Records drawn from a dataset:
--

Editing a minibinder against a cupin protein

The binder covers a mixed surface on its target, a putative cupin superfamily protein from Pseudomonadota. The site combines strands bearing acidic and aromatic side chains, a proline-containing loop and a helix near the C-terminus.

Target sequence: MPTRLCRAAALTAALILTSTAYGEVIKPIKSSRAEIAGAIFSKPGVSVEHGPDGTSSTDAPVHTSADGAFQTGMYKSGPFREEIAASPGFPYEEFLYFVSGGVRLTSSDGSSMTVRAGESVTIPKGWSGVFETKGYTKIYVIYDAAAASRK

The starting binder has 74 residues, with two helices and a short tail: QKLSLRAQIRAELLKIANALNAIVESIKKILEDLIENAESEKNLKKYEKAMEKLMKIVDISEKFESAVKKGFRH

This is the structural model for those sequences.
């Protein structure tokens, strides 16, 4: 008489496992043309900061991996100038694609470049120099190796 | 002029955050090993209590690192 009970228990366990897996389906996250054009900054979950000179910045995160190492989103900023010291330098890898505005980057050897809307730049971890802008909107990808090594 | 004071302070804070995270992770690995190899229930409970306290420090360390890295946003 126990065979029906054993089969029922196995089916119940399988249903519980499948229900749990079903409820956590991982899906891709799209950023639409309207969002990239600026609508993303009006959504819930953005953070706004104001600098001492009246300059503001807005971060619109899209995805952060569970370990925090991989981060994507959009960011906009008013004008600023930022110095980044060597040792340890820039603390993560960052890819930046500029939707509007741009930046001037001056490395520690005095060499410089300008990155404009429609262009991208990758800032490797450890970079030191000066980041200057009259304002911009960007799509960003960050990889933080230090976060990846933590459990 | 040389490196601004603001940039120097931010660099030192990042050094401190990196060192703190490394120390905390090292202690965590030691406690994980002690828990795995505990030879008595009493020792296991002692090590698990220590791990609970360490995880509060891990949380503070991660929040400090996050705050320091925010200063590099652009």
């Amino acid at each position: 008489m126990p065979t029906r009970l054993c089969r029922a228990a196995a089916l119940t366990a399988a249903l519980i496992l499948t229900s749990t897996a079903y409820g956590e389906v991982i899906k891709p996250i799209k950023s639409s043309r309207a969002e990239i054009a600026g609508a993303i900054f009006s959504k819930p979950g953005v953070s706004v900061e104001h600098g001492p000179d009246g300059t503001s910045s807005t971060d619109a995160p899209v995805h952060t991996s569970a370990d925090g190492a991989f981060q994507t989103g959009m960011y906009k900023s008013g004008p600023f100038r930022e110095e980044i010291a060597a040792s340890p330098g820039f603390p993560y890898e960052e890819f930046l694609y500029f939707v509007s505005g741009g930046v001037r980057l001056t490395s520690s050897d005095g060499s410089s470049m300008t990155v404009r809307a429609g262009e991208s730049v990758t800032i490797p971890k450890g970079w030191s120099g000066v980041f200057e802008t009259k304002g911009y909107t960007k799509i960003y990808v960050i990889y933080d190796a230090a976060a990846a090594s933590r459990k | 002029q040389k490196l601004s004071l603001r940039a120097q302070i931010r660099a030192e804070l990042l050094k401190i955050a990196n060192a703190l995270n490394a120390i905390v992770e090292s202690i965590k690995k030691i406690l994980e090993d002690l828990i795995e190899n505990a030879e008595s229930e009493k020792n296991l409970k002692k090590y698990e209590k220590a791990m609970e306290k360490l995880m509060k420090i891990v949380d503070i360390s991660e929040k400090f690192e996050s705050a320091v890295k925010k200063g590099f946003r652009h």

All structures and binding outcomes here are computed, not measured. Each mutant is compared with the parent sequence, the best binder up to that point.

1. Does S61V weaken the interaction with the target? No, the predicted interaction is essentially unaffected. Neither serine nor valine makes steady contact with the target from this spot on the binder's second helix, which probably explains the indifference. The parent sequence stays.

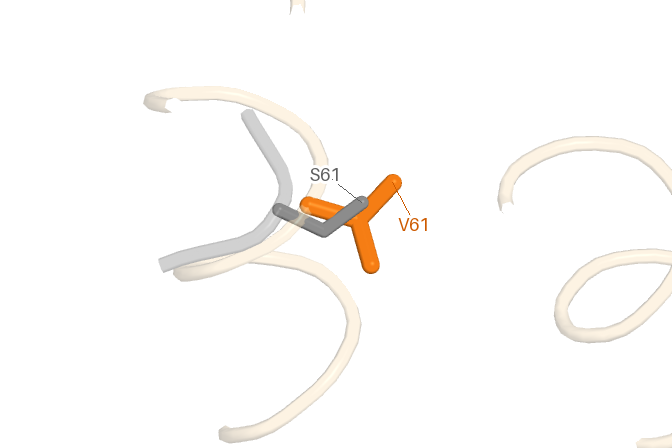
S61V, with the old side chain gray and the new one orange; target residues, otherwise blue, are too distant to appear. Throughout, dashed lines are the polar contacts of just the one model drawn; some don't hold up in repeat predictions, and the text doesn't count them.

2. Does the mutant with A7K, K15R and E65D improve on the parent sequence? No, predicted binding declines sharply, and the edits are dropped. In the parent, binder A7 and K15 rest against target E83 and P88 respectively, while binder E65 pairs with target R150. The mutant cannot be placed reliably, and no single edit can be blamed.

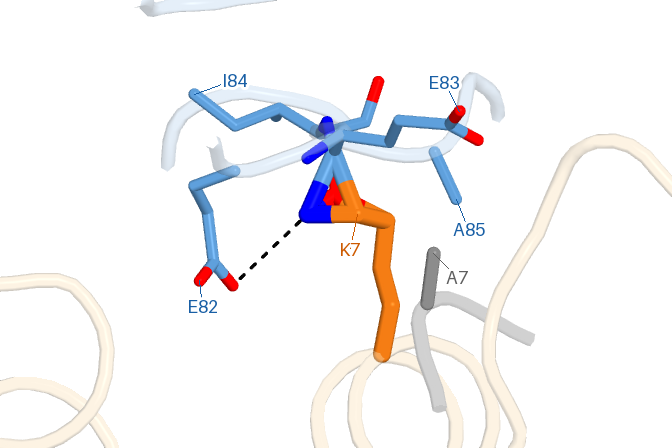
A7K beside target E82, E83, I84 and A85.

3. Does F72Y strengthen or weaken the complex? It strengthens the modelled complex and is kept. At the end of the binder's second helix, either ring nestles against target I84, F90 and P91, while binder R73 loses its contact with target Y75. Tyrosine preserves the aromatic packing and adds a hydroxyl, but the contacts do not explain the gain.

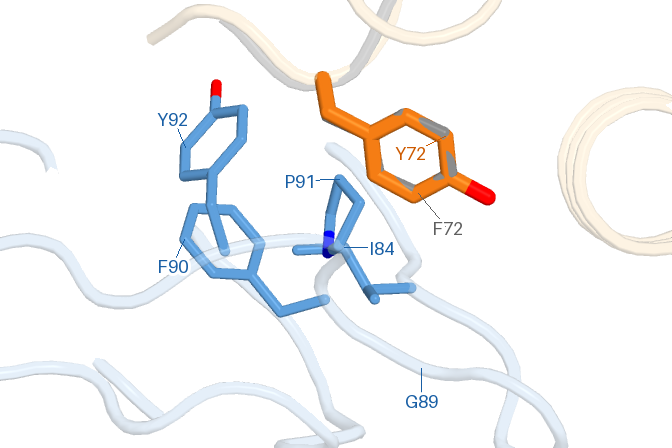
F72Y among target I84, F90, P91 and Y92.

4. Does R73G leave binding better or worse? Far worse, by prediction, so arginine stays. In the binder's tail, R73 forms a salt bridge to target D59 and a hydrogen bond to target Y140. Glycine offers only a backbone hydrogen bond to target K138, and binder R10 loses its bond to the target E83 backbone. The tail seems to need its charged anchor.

--

### Exercise description
Give back, word for word, the lines from the one with "F72Y among target I84, F90, P91 and Y92." through the last line of the entries, both included, and no other line.

### Answer for this exercise
F72Y among target I84, F90, P91 and Y92.

4. Does R73G leave binding better or worse? Far worse, by prediction, so arginine stays. In the binder's tail, R73 forms a salt bridge to target D59 and a hydrogen bond to target Y140. Glycine offers only a backbone hydrogen bond to target K138, and binder R10 loses its bond to the target E83 backbone. The tail seems to need its charged anchor.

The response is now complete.